Кровать возле окна, так я проснусь, занавеску отдёрну, и опять меня радостью окатит – идёт моя бабушка, с пестерьком на плече подвигается к дому нашему. Ещё затемно накосила на неудобьях, будет что вечером корове дать.
С кровати вскакиваю, дверь перед ней распахиваю, чтобы ловчей пройти с ношей.
Наследит по полу босыми ногами, так я с превеликим удовольствием подтираю, готова целовать.
Вот так днями напролёт и зажили мы с бабушкой, о чём только не переговорим с ней.
Чайник электрический включаю, а она мне с полатей:
– Утречком с огоньком – солнышку привет. Дровец не жалей, девка. Мала печка, да тёпленька.
Я только руками разведу, как сама-то не догадалась печь растопить? А к чаю заодно и колобов напеку, и всё с оглядкой на полати, довольна ли бабушка. Молчит да покашливает, знать, не против.
Кружка у меня для чая заведена ежедённая, побитая, обгрызенная, – лью заварку, а бабушка и говорит:
– В хорошей-то посуде чай вкуснее бывает.
И в самом деле, что это я, для кого сервиз-то берегу?
– Сейчас, бабушка, у нас с тобой чашечки с розами да с золотыми ободками появятся. А ты-то сама, что не идёшь со мной чаёвничать?
– Высоко с полатей слезать, а у тебя и лесенка нарушена.
– Ой, так я тебе подсоблю, ты ведь лёгонькая.
– Пей, девка, пей. Я своё отпила.
Гляну в окно, а она уж опять с корзиной по траву идёт. Почему же босиком-то, думаю. У меня ведь сапожки резиновые для неё бы в самый раз подошли. А с травой что мы будем делать? У меня ни коровы, ни козы. Высушить разве да свежим-то сеном перины перебить.
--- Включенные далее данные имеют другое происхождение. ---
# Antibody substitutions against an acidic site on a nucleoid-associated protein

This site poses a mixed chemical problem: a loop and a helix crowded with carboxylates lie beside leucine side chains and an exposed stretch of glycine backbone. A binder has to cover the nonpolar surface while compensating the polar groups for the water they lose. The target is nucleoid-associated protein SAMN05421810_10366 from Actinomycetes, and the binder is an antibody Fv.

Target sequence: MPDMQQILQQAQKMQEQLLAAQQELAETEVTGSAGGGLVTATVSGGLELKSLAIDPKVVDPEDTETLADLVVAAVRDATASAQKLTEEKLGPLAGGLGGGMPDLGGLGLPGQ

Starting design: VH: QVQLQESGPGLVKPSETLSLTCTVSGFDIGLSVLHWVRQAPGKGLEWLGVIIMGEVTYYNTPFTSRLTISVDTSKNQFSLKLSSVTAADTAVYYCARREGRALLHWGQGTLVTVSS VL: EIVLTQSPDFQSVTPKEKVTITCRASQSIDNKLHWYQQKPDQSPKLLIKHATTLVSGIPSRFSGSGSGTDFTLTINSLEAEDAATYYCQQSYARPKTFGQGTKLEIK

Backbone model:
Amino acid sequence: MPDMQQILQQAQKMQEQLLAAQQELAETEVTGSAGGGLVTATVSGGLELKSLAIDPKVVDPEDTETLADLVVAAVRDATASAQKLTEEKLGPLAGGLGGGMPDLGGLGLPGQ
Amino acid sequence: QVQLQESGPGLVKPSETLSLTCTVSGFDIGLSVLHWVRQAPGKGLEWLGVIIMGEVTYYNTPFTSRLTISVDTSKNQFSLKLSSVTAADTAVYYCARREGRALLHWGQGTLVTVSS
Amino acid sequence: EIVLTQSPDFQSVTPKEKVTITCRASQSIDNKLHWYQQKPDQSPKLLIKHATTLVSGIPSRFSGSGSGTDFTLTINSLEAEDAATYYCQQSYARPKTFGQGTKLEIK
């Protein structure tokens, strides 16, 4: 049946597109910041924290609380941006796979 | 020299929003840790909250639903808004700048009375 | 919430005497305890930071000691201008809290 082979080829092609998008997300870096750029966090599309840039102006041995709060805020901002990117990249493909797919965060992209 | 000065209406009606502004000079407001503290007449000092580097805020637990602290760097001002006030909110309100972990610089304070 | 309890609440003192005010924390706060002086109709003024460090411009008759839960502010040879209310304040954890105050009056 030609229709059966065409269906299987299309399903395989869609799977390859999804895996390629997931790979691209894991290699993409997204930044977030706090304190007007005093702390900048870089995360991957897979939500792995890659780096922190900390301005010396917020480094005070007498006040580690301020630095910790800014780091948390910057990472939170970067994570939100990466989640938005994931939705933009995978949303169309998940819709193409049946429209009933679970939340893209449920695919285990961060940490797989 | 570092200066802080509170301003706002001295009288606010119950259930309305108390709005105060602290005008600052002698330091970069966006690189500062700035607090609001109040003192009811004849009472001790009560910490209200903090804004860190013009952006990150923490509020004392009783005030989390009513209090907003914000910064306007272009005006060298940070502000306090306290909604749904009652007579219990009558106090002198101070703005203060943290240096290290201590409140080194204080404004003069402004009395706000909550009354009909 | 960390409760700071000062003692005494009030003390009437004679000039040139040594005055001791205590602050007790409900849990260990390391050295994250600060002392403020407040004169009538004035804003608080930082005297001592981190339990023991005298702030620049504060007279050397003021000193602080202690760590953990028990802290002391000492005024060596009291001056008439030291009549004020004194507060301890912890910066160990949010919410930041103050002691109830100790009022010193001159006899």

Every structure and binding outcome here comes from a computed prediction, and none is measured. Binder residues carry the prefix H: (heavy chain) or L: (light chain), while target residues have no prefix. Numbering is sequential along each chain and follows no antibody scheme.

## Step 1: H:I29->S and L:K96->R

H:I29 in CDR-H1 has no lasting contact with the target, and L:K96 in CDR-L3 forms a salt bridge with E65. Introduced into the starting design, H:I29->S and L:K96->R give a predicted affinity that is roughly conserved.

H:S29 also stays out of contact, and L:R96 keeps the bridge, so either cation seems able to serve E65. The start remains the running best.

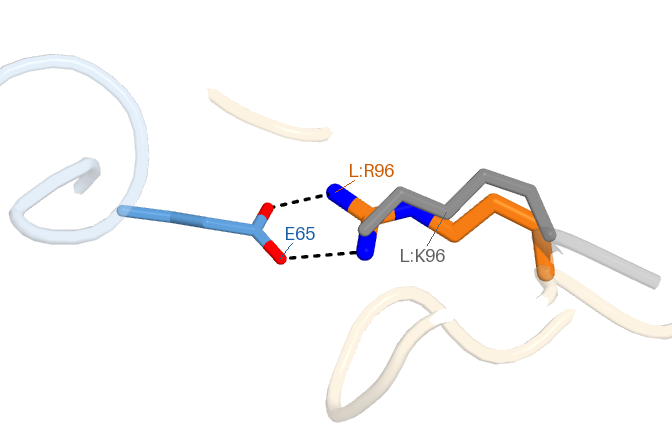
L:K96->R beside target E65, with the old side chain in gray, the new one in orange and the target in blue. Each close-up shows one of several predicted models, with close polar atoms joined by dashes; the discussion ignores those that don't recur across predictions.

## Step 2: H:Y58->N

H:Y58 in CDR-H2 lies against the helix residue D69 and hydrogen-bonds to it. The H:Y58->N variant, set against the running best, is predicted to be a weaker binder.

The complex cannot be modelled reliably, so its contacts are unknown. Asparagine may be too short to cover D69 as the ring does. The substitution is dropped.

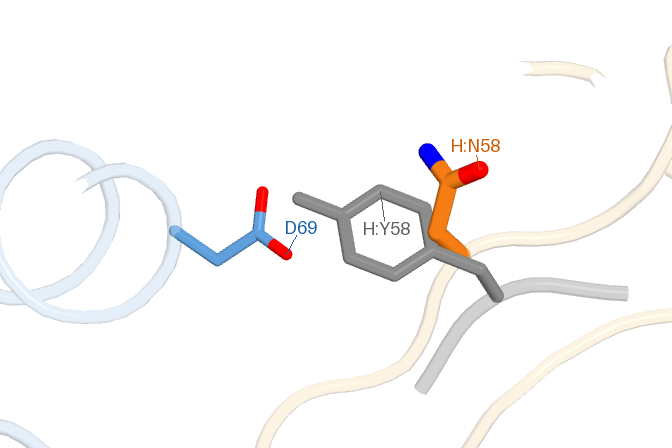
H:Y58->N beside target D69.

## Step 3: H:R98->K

В тумане она скроется, и я потом весь день её жду. Полы мою, постель устраиваю для бабушки на своей кровати, а сама-то на диване мощусь. Вечер придёт, а бабушки всё нет. И ни на воробьиный скок не засну. Всё прислушиваюсь, когда кольцо на воротах брякнет. Только развиднеет, скорее искать родимую. В тумане плохо видать, иду на ощупь. А на продуве – вот же она, на холмике стоит, моя бабушка, на своём месте, отдыхает после косьбы. Господи, а пестерёк-то зачем с плеча не скинет! Столь крепко задумалась, что и про поклажу забыла.
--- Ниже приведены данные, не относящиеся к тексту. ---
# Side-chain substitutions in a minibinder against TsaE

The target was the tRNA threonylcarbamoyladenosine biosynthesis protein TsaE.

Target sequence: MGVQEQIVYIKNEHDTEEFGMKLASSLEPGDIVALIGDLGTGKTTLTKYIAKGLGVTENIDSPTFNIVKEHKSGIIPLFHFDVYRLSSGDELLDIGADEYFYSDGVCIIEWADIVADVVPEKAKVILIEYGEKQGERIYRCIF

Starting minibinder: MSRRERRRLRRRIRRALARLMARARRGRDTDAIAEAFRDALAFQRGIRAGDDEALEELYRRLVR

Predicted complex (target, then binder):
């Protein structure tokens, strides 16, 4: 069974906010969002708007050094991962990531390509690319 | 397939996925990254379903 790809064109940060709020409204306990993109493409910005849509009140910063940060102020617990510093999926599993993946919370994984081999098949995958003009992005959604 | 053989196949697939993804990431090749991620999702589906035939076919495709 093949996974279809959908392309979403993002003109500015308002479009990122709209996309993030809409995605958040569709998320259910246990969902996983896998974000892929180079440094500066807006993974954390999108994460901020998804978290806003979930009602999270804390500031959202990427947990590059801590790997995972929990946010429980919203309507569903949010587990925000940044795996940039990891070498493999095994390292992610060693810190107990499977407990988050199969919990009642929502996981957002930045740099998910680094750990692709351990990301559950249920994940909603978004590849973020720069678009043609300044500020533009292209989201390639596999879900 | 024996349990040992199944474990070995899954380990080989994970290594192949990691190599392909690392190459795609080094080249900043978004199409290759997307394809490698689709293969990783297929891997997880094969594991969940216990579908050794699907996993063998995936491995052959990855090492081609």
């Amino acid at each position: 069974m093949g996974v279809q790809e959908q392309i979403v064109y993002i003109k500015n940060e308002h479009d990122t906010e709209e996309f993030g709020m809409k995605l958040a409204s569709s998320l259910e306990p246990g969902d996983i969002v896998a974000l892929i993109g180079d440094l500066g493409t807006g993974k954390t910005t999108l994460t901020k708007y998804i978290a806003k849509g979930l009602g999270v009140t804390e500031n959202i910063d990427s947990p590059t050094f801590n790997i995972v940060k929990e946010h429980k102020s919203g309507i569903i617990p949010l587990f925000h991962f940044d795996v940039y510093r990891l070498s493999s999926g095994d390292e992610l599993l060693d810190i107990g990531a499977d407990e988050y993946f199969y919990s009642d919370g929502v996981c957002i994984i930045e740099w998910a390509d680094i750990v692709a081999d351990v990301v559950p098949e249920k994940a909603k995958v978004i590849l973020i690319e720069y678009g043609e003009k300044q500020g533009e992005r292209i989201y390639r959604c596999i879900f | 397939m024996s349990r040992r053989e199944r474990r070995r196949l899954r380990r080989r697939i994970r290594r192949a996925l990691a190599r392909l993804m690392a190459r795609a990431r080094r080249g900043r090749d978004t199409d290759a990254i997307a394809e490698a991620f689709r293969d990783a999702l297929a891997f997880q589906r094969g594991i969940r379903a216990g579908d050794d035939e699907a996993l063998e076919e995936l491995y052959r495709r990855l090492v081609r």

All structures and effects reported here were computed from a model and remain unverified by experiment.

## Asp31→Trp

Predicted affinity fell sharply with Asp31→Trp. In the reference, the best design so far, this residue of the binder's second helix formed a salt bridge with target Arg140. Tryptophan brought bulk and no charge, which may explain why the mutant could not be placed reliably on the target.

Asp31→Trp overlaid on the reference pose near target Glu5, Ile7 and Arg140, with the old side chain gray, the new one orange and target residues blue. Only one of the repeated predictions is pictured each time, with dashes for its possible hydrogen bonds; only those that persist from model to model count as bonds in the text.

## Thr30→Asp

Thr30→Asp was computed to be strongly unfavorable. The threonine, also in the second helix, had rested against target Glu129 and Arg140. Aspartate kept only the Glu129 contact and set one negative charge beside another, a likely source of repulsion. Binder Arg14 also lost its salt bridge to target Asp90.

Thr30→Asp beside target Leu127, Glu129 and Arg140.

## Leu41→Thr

Смотрю на неё – вся она в солнышке купается. А круг-то солнечный всё шире деется, обручем раскалённым по небу катится и бабушку мою захватывает. Она вместе с ним летит через реку в сторону монастыря, а только ударят колокола, и словно рассыплется моё видение. Стою да горюю, слёзы ручьём. Куда моя бабушка подевалась?
Как теперь жить? Глаза от слёз утру, господи, – стоит, родимая, меня дожидается.
Я её поглажу, шепну:
– К зиме-то я тебе тёплую кофту свяжу.
– Спасибо, – скажет, – внученька. Ночами-то уже и теперь холодно.
А Настасья Васильевна кричит со своего крыльца:
– Что это ты, Марья Петровна, к каменной бабе зачастила? Так и вьёшься вокруг да около.
Я ей в ответ:
– Да ведь это моя бабушка! В родной дом сподобилась.
А она:
– Перестань, давай с ума-то сходить! А не то знакомиться приду.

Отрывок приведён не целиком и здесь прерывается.